Determine the number of lines in the data below that contain the string "complex", and respond with that number alone.

**Dataset entries**
- Opening Delimiter -

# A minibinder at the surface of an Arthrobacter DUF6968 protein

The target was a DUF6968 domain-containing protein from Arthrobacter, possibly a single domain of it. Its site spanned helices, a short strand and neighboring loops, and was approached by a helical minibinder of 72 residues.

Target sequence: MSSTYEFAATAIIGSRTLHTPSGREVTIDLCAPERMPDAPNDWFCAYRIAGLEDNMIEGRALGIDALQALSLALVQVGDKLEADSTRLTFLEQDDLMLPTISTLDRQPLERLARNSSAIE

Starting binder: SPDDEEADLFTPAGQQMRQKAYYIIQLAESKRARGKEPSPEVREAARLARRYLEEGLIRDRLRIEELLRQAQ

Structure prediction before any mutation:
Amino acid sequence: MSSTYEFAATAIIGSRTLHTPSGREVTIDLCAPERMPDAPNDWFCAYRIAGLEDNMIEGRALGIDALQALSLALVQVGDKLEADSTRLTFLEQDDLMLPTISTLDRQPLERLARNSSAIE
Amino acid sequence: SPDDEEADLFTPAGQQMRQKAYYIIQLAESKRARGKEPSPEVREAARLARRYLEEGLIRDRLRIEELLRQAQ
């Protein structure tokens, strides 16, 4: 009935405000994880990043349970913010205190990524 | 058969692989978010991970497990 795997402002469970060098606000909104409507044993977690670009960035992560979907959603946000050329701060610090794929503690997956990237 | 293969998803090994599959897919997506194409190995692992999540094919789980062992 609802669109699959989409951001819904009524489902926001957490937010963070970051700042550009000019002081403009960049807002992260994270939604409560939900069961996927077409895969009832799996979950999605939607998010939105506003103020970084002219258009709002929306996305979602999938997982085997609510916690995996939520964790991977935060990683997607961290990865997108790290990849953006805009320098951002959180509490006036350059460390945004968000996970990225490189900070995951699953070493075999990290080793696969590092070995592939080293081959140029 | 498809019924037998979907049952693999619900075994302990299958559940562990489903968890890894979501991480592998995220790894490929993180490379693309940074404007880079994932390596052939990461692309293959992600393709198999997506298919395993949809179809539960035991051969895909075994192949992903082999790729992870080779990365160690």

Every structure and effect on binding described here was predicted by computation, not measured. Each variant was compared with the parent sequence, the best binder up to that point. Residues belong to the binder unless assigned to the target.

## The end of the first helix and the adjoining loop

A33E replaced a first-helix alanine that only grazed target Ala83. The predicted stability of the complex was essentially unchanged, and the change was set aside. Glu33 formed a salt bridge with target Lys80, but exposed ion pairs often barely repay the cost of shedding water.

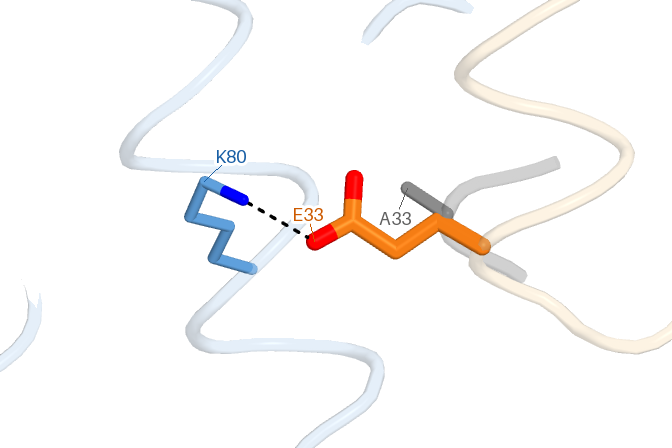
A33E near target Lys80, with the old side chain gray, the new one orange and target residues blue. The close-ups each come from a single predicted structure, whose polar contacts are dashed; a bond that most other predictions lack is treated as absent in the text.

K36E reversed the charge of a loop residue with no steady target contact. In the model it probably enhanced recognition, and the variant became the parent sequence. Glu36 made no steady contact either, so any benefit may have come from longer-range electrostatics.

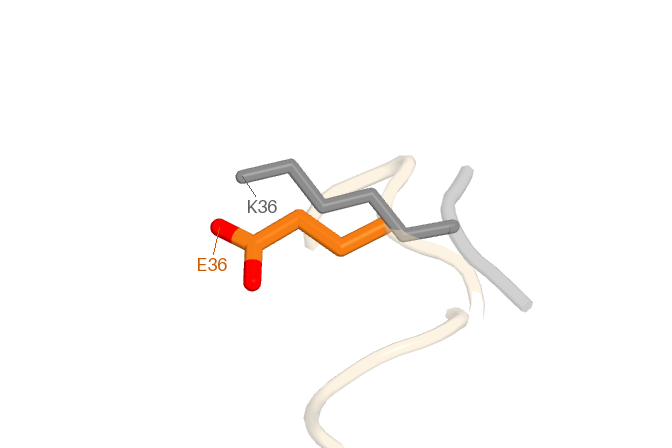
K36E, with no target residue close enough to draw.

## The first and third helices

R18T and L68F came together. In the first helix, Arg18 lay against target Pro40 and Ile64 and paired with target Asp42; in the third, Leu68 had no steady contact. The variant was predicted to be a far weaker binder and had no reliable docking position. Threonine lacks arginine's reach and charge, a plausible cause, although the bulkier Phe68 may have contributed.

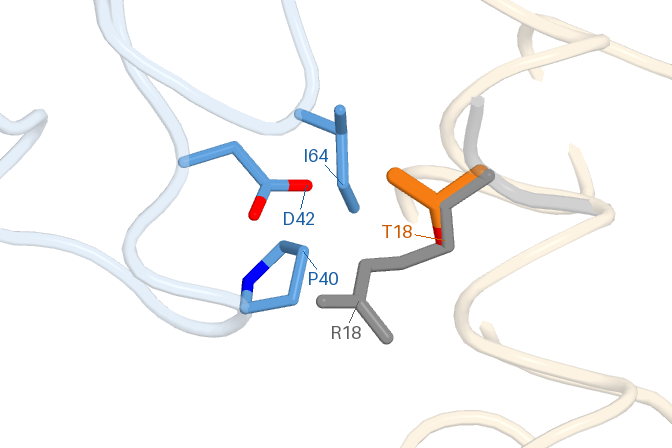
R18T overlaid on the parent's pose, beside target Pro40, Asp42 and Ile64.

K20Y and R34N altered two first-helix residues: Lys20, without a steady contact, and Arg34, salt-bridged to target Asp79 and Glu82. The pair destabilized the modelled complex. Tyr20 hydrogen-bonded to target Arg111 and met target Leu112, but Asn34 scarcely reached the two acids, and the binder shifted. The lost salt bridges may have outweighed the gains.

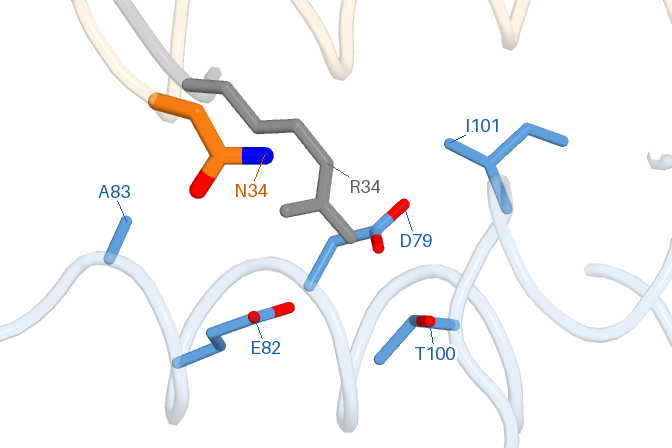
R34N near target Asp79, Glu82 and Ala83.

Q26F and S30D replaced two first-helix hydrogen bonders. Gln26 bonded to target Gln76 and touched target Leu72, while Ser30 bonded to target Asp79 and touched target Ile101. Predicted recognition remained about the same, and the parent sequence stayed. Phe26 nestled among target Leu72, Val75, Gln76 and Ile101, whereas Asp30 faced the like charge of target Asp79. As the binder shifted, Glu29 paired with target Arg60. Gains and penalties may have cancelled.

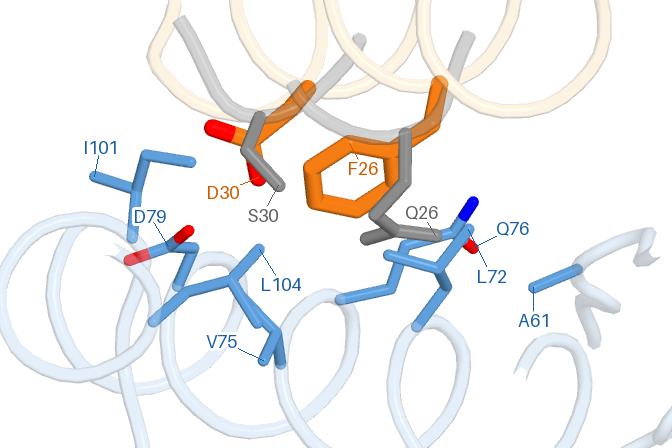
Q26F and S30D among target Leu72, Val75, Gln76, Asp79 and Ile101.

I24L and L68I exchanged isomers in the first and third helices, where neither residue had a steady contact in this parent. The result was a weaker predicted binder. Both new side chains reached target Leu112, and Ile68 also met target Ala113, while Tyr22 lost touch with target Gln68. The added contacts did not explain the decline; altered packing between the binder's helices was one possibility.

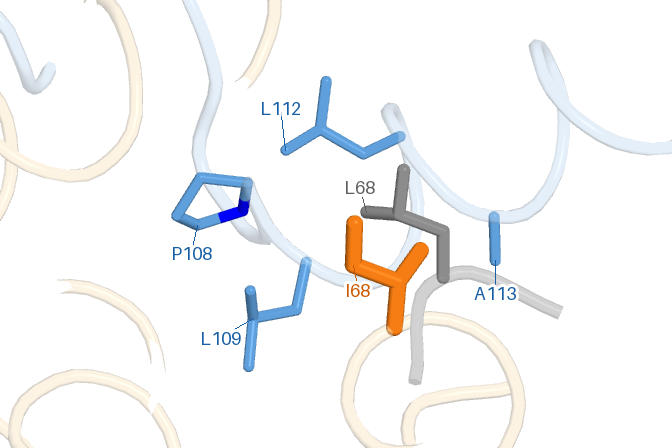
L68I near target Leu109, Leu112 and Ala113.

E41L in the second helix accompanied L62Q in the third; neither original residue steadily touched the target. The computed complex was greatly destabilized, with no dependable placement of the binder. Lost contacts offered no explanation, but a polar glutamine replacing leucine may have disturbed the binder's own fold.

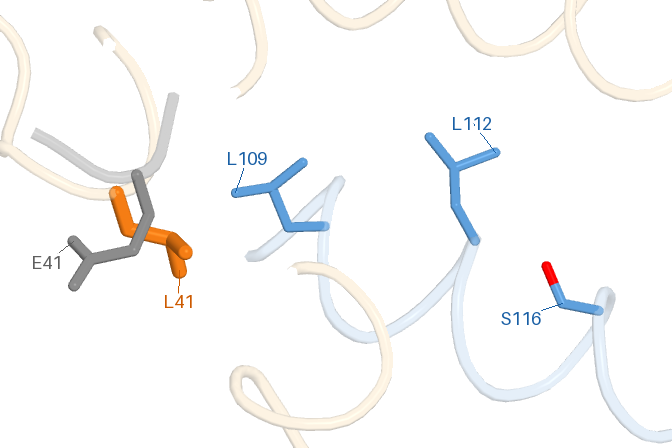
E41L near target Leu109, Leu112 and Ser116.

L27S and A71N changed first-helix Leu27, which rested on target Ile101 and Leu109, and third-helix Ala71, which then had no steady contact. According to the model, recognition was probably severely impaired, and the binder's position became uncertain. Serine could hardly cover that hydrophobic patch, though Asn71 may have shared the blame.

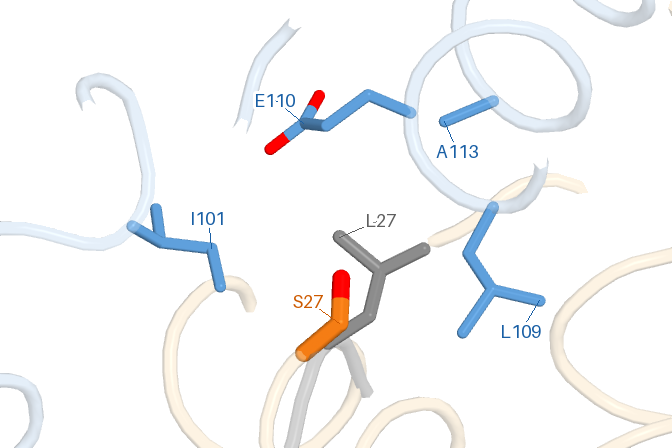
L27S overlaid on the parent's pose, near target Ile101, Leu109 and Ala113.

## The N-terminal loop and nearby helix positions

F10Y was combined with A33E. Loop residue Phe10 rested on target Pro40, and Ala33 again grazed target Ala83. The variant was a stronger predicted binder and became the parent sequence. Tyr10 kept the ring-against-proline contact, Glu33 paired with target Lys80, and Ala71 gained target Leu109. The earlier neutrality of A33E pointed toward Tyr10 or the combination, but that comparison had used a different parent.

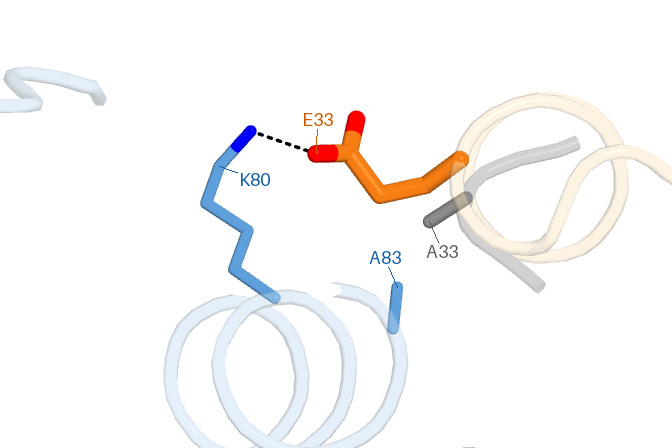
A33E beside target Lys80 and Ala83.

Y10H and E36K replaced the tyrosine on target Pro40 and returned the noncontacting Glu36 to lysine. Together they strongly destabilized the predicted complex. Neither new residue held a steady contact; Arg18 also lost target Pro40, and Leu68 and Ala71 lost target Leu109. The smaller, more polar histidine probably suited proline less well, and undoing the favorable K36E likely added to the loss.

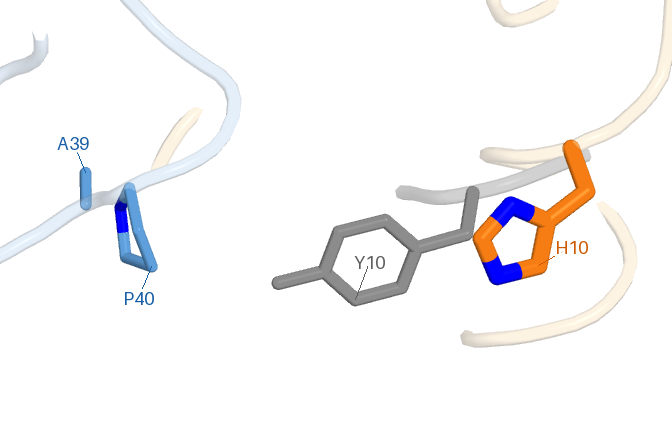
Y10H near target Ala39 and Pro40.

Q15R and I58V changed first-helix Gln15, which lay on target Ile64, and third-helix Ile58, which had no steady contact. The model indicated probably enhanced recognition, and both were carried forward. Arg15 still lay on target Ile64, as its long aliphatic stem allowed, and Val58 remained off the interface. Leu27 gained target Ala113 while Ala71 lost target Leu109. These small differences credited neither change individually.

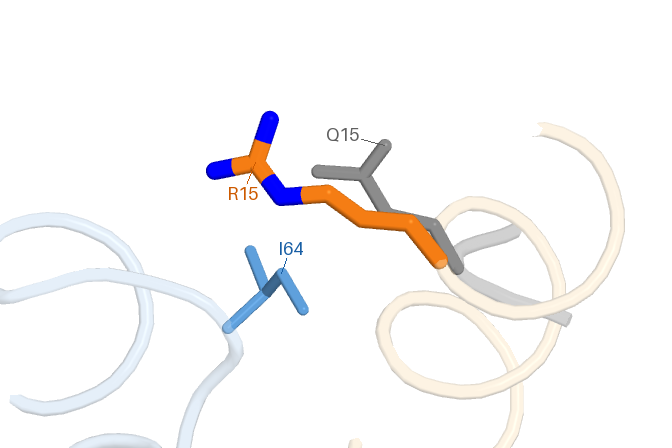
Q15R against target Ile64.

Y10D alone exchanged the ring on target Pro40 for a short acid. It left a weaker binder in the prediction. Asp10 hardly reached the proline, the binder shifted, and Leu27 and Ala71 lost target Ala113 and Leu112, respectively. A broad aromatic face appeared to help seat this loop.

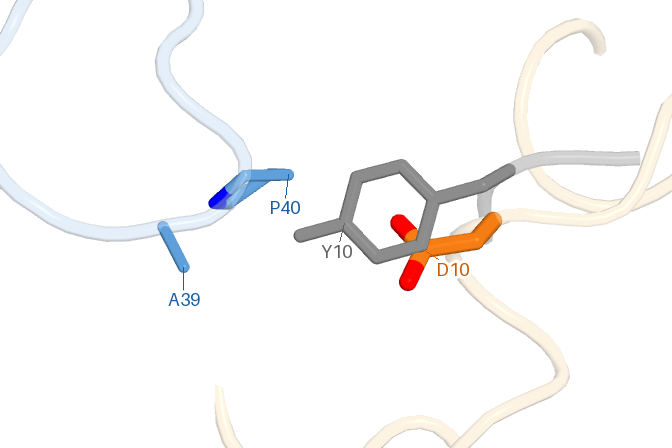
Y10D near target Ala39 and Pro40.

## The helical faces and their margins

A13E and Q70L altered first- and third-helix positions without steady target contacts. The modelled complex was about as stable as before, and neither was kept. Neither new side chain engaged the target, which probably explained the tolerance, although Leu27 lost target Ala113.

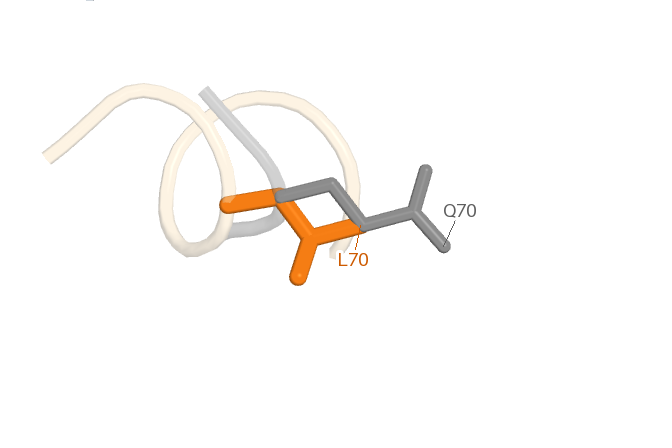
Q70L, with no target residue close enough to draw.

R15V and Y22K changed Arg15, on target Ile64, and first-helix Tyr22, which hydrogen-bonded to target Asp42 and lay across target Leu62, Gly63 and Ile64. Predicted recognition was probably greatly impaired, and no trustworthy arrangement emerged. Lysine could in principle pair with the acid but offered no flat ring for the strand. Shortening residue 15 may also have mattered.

- Closing Delimiter -

**Task solution**
5